Nie grałem kilka lat w podstawową grę (grałem jedynie w mniejsze mody, a ostatniego skończyłem ze 2 lata temu) i najwyraźniej bardzo mi jej brakowało, bo tak się wkręciłem, że wszystkie inne gry poszły w odstawkę. Na dodatek grałem z modem, który w fajny sposób rozszerzył grę i pierwszy raz ogrywałem Gothica na padzie, więc było to bardzo odświeżające doświadczenie. W sumie było to moje 9 ukończenie tej wspaniałej gry.
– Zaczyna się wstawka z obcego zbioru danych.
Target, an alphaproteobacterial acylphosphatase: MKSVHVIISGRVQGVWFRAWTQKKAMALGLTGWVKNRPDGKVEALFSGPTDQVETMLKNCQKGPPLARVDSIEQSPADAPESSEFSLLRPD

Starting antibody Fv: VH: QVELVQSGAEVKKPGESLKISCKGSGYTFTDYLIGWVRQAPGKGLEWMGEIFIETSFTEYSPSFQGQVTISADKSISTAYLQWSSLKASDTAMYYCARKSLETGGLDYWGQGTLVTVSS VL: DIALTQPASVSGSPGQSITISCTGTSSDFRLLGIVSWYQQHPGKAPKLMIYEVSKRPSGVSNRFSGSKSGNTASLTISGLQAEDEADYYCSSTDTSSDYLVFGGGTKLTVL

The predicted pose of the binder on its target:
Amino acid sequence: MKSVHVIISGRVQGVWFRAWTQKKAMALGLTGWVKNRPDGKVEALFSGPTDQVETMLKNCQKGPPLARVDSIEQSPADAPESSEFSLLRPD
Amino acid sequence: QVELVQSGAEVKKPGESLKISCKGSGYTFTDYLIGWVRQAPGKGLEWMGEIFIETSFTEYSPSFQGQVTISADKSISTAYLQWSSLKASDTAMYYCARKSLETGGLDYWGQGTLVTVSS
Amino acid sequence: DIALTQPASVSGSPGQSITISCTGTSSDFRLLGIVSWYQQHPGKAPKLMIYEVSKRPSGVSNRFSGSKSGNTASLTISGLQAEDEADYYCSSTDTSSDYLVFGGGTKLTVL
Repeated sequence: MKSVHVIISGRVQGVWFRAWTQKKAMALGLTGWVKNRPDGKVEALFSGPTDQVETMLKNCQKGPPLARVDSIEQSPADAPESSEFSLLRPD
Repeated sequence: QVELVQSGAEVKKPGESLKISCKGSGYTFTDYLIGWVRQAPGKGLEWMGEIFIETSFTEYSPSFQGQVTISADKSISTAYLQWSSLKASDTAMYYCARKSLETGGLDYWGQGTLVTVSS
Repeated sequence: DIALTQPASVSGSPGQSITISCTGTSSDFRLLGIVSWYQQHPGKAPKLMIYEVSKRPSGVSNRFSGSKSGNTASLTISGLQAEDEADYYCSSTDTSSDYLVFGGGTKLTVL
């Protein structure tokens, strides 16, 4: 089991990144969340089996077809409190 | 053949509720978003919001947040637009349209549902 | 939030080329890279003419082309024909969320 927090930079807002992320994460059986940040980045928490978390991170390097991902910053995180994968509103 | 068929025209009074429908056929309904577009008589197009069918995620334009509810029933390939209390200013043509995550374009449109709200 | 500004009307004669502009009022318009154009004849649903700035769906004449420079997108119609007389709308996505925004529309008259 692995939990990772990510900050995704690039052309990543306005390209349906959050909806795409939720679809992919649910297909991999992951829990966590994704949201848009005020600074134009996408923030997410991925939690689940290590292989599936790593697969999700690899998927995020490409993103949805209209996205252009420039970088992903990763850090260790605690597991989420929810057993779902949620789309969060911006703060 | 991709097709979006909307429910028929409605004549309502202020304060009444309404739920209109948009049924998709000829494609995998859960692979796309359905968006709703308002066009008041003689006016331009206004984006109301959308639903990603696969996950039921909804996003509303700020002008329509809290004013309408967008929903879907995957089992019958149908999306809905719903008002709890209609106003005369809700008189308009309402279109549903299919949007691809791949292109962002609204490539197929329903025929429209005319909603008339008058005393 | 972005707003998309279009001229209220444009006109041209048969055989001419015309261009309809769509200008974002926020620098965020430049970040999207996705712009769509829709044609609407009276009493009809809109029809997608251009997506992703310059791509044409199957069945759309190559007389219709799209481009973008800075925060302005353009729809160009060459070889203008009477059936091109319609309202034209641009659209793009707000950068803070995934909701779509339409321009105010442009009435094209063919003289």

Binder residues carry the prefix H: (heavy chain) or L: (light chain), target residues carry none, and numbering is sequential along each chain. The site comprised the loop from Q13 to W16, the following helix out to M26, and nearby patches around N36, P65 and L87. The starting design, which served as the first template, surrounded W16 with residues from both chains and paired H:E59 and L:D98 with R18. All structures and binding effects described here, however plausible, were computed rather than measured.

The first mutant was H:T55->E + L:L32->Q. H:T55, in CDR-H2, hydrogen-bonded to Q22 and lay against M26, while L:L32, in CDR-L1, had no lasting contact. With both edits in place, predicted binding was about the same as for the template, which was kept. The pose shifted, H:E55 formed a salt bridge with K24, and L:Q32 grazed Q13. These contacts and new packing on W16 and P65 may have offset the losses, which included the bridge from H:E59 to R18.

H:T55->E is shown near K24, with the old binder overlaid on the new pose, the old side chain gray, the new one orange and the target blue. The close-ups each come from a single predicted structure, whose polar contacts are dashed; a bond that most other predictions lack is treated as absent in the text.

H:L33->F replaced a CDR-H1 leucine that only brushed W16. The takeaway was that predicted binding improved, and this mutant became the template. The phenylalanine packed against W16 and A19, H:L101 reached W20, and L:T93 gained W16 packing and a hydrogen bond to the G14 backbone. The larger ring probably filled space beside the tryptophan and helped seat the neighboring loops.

Aktualnie gram w Gothica 2 Noc Kruka, rownież z modem rozszerzającym i obsługą pada i bawię sie równie dobrze, jak w jedynce. Fajnie by było go ukończyć jeszcze przed końcem roku i przy okazji pobić obecny rekord :)
Rozczarowań nie mialem, bo grałem głównie w starsze gry, które miałem wcześniej na oku.
Jeśli chodzi o świat wirtualny, czyli internet i gry to ten rok był w sumie jeden z lepszych ostatnich, dużo gier wyszło naprawdę dobrych, dużo tez było zawodów. A co do real życia to najgorszy rok jaki był, a będzie chyba jeszcze gorzej (mam na myśli prace itp, no ale to już prywatne tematy).
Plusy: The Last of Us i Cyberpunk zostały naprawione na tyle, że stały się wściekle grywalne na PC
Minusy: The Last of Us i Cyberpunk musiały być wściekle naprawiane, żeby były grywalne na PC.
Generalnie wersje beta udające wersje 1.0 na premierę były od zawsze, ale ten rok mam wrażenie był wyjątkowo obfitujący w niedopracowane tytuły.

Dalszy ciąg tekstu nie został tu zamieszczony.